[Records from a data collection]

* * *

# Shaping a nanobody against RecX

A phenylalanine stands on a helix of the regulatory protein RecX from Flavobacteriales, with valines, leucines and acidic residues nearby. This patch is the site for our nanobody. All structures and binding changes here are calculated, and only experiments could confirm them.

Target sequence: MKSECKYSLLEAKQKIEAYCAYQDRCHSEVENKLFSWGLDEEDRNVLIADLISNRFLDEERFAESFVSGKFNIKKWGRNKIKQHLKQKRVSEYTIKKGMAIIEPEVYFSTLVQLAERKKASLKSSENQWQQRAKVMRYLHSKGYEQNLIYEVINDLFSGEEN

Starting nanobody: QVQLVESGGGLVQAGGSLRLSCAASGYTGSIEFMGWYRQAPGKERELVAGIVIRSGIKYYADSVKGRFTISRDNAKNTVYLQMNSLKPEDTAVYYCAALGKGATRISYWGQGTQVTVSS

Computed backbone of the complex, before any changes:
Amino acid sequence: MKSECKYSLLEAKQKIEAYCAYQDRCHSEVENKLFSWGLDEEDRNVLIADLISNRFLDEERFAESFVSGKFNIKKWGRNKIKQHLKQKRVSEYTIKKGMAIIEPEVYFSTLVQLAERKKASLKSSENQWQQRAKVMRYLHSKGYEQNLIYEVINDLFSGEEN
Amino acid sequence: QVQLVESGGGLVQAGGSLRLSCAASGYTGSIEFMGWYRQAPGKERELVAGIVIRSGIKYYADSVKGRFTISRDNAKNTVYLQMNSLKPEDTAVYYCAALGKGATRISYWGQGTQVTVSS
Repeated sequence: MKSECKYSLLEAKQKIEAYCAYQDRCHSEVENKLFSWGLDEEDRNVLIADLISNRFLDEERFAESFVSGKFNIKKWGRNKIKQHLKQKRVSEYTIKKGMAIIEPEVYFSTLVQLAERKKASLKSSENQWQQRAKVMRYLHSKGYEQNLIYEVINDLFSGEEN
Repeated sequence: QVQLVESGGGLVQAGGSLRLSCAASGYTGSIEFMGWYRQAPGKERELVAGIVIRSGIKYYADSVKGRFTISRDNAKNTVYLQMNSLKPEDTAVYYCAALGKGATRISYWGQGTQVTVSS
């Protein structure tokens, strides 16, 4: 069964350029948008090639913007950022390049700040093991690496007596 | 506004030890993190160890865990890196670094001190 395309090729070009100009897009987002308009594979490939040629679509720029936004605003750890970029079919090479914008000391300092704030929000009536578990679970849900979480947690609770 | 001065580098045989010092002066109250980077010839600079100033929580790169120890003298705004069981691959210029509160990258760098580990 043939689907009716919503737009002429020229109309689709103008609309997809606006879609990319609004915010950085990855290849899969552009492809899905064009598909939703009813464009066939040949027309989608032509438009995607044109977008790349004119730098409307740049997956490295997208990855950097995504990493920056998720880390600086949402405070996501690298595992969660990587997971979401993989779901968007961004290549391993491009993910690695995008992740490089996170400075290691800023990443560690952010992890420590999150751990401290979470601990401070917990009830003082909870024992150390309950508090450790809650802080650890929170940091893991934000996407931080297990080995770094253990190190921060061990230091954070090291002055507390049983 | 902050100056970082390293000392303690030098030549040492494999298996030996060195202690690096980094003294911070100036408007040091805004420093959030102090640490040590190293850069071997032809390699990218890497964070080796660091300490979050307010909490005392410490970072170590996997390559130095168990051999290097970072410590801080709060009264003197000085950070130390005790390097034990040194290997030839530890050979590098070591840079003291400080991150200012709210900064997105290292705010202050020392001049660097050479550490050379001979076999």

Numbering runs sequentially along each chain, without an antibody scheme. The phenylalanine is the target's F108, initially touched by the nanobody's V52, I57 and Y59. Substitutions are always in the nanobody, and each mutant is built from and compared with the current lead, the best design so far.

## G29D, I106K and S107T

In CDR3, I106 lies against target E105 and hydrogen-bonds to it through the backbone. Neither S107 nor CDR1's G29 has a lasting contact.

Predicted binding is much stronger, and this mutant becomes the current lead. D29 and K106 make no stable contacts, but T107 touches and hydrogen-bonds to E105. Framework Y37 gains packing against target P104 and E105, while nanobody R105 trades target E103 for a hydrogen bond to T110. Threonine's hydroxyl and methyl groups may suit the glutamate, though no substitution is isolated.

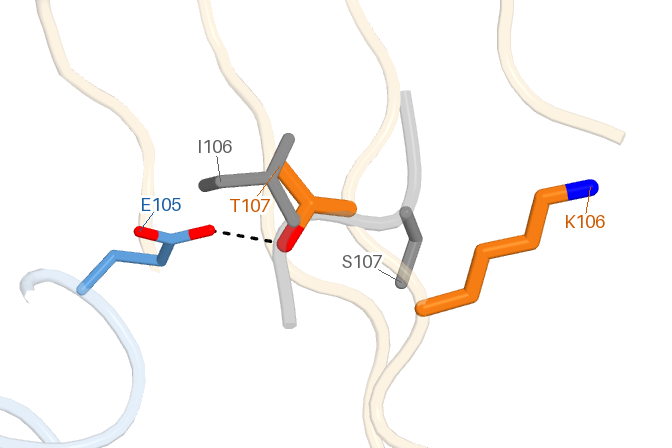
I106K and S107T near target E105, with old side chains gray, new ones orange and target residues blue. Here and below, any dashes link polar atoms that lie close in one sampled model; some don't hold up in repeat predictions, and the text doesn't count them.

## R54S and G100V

* * *

_Exercise prompt_. Produce only the lines from the line containing "## G29D, I106K and S107T" through the line containing "In CDR3, I106", inclusive of both, exactly as they stand in the entries above.

_Solution to this problem_.
## G29D, I106K and S107T

In CDR3, I106 lies against target E105 and hydrogen-bonds to it through the backbone. Neither S107 nor CDR1's G29 has a lasting contact.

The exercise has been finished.